Positive coefficients indicate a positive relationship between the independent and the dependent variables. Negative coefficients indicate a negative relationship. Magnitude matters! larger absolute values mean a stronger impact on the dependent variable.
Regression Residuals: Create a table presenting the residuals for each degree of the polynomial function. In the context of polynomial regression analysis, residuals are the vertical distances between the observed data points and the corresponding points predicted by the regression model. Mathematically, the residual for each observation is calculated as the difference between the actual value (y) and the predicted value (y^). Creating a table for regression residuals helps in assessing the accuracy and goodness of fit of the polynomial models.
the table of residuals provides a systematic way to examine how well these polynomial regression models are capturing the variability in the data. It helps identify patterns in the discrepancies between the actual and predicted values.
While time-series analysis of residuals, if the residuals are randomly scattered around zero, it suggests that the model is capturing the variability in the data well. Patterns or trends in the residuals might indicate areas where the model performs poorly or fails to capture certain features of the data.
R-squared (Coefficient of Determination): It is a statistical measure that represents the proportion of the total variance in the dependent variable that is explained by the independent variables in a regression model. In the context of polynomial regression, having a table of R-squared values for different degrees of the polynomial helps evaluate the goodness of fit of the models.
R-squared = 1 - (Sum of Squares of Residuals / Total Sum of Squares)
Sum of Squares of Residuals = Summation of (Y - Yhat)^2
Total Sum of Squares = Summation of (Y - Ybar)^2
A higher R-squared value indicates that a larger proportion of the variability in the dependent variable is explained by the model. Comparing R-squared values across different degrees helps identify the degree that provides the best balance between model complexity and explanatory power.

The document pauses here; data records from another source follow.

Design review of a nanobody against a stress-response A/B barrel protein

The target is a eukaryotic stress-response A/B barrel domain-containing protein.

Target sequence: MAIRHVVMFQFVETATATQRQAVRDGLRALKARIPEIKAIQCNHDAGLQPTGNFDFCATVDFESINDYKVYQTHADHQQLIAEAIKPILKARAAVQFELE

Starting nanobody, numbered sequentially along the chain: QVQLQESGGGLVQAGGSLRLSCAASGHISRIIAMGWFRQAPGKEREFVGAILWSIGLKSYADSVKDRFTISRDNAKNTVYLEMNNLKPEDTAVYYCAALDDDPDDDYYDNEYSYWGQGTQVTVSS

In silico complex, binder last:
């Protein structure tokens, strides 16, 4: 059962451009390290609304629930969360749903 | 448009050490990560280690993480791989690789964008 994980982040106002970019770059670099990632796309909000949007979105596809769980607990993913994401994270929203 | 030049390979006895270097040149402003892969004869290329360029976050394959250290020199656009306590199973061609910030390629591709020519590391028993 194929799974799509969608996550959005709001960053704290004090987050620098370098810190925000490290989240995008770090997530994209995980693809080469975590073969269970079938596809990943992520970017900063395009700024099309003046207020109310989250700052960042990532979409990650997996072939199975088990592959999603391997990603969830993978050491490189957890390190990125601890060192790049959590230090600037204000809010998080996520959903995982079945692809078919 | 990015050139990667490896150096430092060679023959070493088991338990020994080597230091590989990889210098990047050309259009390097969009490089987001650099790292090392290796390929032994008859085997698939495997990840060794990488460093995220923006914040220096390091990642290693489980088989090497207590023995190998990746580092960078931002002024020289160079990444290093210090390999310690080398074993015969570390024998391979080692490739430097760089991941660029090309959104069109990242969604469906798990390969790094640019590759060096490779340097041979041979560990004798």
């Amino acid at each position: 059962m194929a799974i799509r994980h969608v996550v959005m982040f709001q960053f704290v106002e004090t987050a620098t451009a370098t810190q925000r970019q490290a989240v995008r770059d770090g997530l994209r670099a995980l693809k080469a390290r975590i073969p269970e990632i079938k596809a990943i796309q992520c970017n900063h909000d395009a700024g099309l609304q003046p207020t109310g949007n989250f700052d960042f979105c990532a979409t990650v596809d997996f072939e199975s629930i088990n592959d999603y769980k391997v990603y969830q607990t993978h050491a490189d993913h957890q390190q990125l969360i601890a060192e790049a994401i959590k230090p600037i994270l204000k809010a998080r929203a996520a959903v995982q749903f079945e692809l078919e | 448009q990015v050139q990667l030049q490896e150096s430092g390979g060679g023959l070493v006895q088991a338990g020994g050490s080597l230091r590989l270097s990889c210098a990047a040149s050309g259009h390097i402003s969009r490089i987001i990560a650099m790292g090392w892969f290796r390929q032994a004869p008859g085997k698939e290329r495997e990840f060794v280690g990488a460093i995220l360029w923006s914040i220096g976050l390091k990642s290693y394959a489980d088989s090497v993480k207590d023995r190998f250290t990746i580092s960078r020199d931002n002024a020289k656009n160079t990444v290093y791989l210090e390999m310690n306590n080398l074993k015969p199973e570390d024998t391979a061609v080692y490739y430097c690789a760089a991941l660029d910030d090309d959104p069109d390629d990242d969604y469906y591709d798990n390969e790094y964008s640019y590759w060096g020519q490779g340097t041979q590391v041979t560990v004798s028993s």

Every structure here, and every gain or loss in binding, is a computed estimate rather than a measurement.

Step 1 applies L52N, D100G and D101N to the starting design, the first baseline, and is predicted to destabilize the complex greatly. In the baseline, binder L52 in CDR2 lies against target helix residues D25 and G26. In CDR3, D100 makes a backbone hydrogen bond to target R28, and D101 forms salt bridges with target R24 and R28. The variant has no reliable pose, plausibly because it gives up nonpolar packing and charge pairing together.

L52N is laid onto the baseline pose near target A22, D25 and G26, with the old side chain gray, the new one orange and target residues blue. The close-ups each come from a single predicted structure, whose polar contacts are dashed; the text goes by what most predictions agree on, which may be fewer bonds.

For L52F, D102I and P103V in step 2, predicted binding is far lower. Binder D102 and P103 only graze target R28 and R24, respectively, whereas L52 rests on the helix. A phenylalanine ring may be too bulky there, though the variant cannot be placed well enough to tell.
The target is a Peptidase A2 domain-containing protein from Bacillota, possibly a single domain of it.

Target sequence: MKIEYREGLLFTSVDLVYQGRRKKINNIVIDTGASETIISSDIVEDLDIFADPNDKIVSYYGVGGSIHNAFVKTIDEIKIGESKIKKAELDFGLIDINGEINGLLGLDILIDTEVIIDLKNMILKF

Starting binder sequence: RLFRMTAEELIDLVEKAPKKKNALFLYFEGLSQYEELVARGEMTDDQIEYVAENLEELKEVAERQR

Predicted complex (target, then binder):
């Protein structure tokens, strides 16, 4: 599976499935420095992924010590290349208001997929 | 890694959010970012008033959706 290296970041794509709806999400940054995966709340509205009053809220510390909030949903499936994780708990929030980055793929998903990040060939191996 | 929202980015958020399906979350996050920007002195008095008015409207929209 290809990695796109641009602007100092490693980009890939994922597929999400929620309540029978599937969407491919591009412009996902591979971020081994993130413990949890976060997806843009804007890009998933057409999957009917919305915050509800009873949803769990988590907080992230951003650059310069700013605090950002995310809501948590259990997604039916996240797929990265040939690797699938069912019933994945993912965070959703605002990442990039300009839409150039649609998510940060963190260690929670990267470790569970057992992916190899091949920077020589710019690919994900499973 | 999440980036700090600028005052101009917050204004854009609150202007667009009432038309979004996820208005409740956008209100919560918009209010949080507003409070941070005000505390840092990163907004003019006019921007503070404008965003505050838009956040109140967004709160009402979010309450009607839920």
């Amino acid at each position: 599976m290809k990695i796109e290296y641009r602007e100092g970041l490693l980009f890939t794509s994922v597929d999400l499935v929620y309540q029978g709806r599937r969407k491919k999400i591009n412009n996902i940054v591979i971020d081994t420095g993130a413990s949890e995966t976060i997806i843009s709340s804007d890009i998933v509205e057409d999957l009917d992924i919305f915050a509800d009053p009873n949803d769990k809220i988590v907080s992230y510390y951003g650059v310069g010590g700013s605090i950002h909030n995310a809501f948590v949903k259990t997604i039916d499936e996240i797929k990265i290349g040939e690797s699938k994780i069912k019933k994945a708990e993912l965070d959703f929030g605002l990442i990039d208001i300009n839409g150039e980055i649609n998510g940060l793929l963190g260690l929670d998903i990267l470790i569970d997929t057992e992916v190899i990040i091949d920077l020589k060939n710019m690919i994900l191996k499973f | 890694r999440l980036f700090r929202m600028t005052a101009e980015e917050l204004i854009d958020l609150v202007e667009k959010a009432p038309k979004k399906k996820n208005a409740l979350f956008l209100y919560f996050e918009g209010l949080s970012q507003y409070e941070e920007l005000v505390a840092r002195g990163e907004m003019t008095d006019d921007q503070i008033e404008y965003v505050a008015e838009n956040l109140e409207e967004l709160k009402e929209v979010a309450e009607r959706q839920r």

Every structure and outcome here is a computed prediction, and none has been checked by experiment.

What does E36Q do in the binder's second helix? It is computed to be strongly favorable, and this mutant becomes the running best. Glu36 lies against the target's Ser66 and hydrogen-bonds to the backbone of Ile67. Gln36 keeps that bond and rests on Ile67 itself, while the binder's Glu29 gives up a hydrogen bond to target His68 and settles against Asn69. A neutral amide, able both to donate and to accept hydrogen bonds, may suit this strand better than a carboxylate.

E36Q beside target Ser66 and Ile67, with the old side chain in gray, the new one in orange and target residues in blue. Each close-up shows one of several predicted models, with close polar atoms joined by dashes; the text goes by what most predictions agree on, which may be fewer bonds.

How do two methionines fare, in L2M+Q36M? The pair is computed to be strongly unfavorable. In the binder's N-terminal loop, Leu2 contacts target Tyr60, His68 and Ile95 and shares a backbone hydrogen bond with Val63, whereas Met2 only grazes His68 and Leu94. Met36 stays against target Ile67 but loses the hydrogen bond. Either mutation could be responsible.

Your Research Report Must Include!
You need to summarize the findings, discuss the trade-off between model complexity and goodness of fit, evaluate whether higher-degree polynomials result in overfitting or capturing noise in the data, and consider the risk of underfitting if the polynomial degree is too low to capture essential patterns.
Performance: Identify the degree of the polynomial that performs best based on a combination of low residuals and high R-squared, and justify why this degree is chosen as the optimal model.
References: If any external sources or libraries were used during the analysis, provide proper references. Include details on datasets, statistical methods, or relevant literature that influenced the research.
Team Collaboration and Selection Requirement:
for this project, candidates have the flexibility to choose their mode of operation:
Standalone Mode: If you feel confident and would like to take on the challenge individually, you're welcome to work on the project as a standalone participant. This will give you an opportunity to showcase your individual strengths and decision-making skills.
Team Collaboration: Alternatively, if you believe that collaboration will enhance the quality and depth of your analysis, you are encouraged to form a team. Collaborative efforts often bring diverse perspectives, leading to richer insights and more comprehensive results.
Self-Selection: Candidates are free to select their own teammates. If you already have someone in mind, align with them, and inform the project coordinator of your team composition.
Team Size: While there's no strict limit, we recommend teams of 2-3 members for effective collaboration and equitable distribution of work.
Commitment Agreement: Ensure that all members of the team are equally committed to the project.
Please note: Whether you choose to work individually or in a team, the assessment criteria will remain consistent. The emphasis will be on the depth of analysis, quality of insights, and presentation of findings.